私はアーロンに体重を確認すると65キロだった。アリナタは細いがどう見ても35キロ以上はある。
「くそ!!アーロン、もう少し我慢してくれ」
そう言うと私は、ミーシアとアリナタの体を接触させ、『転移の宝珠』を使った。
後はアーロンだ。
早く回復魔法を•••。
『warning』
『warning』
『warning』
その瞬間、先ほどとは比べもにならない音量でアラートが鳴った。
《サングラニト王国•勇者パーティーとの関与を嫌疑》
《勇者パーティー関与率40%、ダケレスの街•リリーナ村からの脅威排除率60%》
初めて聞いたアナウンスの内容に、一瞬にして体が固まった。
ミーシアとアリナタを助けたことにより、契約書の『勇者パーティー追放に関して、今後、いっさいお互いに関わらない』という内容に違反したと疑われている。

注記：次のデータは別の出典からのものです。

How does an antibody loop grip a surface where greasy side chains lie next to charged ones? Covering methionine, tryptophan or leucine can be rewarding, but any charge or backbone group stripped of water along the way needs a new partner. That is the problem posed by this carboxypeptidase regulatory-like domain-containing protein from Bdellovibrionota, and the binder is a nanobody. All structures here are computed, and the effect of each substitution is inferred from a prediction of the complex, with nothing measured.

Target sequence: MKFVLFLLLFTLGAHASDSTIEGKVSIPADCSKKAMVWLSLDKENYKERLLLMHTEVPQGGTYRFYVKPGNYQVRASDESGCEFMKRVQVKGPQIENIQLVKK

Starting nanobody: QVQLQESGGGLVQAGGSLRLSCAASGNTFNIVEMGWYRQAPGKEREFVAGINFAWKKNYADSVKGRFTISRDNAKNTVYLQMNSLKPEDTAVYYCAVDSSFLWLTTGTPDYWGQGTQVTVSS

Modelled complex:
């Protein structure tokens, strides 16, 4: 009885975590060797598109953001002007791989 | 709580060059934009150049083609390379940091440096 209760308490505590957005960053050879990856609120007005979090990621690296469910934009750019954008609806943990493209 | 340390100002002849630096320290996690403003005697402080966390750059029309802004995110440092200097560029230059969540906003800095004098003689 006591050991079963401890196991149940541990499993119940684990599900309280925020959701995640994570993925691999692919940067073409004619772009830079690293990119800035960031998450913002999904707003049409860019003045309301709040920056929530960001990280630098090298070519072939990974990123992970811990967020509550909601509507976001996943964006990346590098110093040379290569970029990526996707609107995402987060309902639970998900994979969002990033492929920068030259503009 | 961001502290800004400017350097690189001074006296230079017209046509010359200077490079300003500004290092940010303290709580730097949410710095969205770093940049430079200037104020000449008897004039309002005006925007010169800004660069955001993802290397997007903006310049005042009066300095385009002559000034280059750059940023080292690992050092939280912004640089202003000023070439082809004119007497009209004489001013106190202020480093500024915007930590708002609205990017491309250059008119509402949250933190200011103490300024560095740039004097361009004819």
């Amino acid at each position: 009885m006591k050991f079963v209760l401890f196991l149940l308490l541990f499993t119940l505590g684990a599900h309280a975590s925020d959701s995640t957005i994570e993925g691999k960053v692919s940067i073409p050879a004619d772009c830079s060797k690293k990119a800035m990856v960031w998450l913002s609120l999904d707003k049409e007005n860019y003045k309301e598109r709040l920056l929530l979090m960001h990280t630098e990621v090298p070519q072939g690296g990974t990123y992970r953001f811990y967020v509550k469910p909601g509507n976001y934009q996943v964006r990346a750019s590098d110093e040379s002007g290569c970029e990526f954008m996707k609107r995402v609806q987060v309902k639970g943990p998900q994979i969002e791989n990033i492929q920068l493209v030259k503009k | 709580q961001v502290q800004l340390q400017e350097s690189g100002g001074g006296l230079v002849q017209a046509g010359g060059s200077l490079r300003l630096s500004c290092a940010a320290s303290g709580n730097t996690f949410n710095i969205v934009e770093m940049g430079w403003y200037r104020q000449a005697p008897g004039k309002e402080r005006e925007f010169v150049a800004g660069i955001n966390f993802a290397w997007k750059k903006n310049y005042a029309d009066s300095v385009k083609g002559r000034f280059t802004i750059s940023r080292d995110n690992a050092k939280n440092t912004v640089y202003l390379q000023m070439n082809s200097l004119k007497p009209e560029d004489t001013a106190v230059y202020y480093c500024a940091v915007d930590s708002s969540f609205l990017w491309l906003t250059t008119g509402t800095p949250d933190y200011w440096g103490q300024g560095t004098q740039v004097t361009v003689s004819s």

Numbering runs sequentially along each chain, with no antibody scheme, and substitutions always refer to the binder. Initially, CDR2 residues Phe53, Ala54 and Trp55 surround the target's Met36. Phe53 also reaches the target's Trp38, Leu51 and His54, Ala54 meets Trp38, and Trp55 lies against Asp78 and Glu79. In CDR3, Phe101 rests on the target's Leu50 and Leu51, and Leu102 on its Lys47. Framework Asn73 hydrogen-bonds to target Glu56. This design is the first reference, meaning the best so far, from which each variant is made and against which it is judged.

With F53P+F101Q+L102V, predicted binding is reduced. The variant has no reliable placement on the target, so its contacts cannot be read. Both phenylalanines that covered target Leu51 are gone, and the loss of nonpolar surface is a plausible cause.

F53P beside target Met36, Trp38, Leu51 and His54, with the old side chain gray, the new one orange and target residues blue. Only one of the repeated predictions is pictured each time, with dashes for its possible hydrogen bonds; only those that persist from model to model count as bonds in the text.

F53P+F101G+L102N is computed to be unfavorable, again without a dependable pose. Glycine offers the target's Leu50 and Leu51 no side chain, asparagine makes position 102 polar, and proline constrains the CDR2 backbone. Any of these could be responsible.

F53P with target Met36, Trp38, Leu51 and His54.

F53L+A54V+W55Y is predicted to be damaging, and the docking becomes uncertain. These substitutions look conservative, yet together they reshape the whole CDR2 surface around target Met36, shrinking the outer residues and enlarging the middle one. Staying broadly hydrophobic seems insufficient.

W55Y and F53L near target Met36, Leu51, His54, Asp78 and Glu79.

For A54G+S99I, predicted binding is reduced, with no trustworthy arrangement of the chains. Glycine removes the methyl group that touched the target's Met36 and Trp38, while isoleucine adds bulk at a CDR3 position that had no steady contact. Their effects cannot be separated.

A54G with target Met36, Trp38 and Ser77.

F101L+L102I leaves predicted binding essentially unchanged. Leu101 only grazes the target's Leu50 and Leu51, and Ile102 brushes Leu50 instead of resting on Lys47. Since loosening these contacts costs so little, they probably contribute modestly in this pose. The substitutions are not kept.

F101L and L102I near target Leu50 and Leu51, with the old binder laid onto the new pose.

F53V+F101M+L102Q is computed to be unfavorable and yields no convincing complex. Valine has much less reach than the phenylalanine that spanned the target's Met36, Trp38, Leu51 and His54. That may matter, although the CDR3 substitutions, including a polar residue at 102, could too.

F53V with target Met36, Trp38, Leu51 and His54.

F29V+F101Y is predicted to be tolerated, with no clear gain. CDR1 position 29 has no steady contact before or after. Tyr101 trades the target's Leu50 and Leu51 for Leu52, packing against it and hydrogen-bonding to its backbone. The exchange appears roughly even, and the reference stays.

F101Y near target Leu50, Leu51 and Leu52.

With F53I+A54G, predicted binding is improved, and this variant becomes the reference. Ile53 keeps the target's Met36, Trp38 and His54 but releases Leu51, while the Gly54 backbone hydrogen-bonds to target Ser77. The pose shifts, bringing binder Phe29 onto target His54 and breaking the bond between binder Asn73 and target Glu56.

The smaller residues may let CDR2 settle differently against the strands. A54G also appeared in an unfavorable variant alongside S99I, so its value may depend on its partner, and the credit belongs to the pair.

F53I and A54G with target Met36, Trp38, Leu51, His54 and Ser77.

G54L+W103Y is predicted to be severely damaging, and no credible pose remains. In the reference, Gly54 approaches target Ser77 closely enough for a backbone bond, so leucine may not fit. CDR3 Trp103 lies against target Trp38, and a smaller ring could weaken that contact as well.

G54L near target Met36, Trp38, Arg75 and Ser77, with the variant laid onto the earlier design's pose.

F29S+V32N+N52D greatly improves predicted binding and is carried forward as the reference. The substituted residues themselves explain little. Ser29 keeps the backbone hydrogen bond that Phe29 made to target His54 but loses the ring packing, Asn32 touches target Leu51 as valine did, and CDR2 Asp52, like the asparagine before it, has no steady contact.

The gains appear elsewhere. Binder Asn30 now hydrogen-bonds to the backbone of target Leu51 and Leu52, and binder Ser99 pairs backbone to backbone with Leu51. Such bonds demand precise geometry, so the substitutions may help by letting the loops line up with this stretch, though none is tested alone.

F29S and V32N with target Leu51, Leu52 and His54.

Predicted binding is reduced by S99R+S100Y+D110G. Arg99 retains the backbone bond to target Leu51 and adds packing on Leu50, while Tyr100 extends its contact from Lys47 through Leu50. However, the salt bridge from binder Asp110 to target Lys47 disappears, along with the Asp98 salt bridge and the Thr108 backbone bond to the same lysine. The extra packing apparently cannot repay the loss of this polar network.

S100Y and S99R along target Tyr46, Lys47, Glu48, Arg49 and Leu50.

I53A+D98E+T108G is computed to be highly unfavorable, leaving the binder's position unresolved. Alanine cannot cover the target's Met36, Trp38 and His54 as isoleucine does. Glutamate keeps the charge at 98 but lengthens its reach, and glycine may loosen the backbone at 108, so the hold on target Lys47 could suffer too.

《この嫌疑率が100%になった場合、即、死の宣告が発動します》
《嫌疑率が50%を超えた段階で、100%になっていない場合であっても、契約違反が認められた段階で死の宣告が発動します》
《この嫌疑率は、通常、表示されることはありませんが、『悪神の友達』の加護により、究極の依怙贔屓が与えられているため、特例で表示しています》
全ては理解できないが、嫌疑率が50%を超えた段階でいつでも死の宣告がされる状態ということだ。
しかも、本来はパーセンテージなど教えてもらえず、悪神様のお陰で注意喚起されている。
既に嫌疑率40%。
アーロンは勇者パーティー所属だ。
回復魔法なんか使えば、一気に50%を超えるだろう。
「どうすれば•••」
「うっ、うー、うー」
私の呟きに、アーロンが苦しそうに何かを話している。
話の内容は分からないが、アーロンは一点を見ていた。
視線の先にはアーロンがいつも持ち歩いている大きな鞄だった。
そうだ。
アーロンはいつもポーションを持ち歩いていた。
ポーションはとても希少で、勇者パーティーといえど多くは持参していない。
それでも、常に3本は持参していたはずだ。
私は急いで鞄の中を探すと、予想通り3本のポーションを見つけた。
痛みで顔を抑え、その場から動けずにいたアーロンの口を無理矢理開くと、迷わず3本のポーションを流し込む。
『warning』
『warning』
『warning』
《勇者パーティー関与率45%》
アーロン自身の持ち物だが、私が飲ませた事で嫌疑率が上がったようだ。
「ヴーー、ぐーー」
ポーションが傷口に染み、あまりの痛みに叫んでいたアーロンだが、しばらくすると眠りに着いた。
ポーションが効き、傷口が塞がっている。
ただ、顔にできたこの大きな傷跡は消えないだろう。
アリナタの腕も、並の回復魔法やポーションでは再生までは無理だ。
私は伝鳥をサングラニト王国の冒険者ギルドマスター、セリアに向けて飛ばした。
内容はもちろん、救助要請だ。
「すまんな、アーロン。これ以上関わると、私もお前も危ない」
私は辺りに魔物がいないことを確認すると、その場を後にした。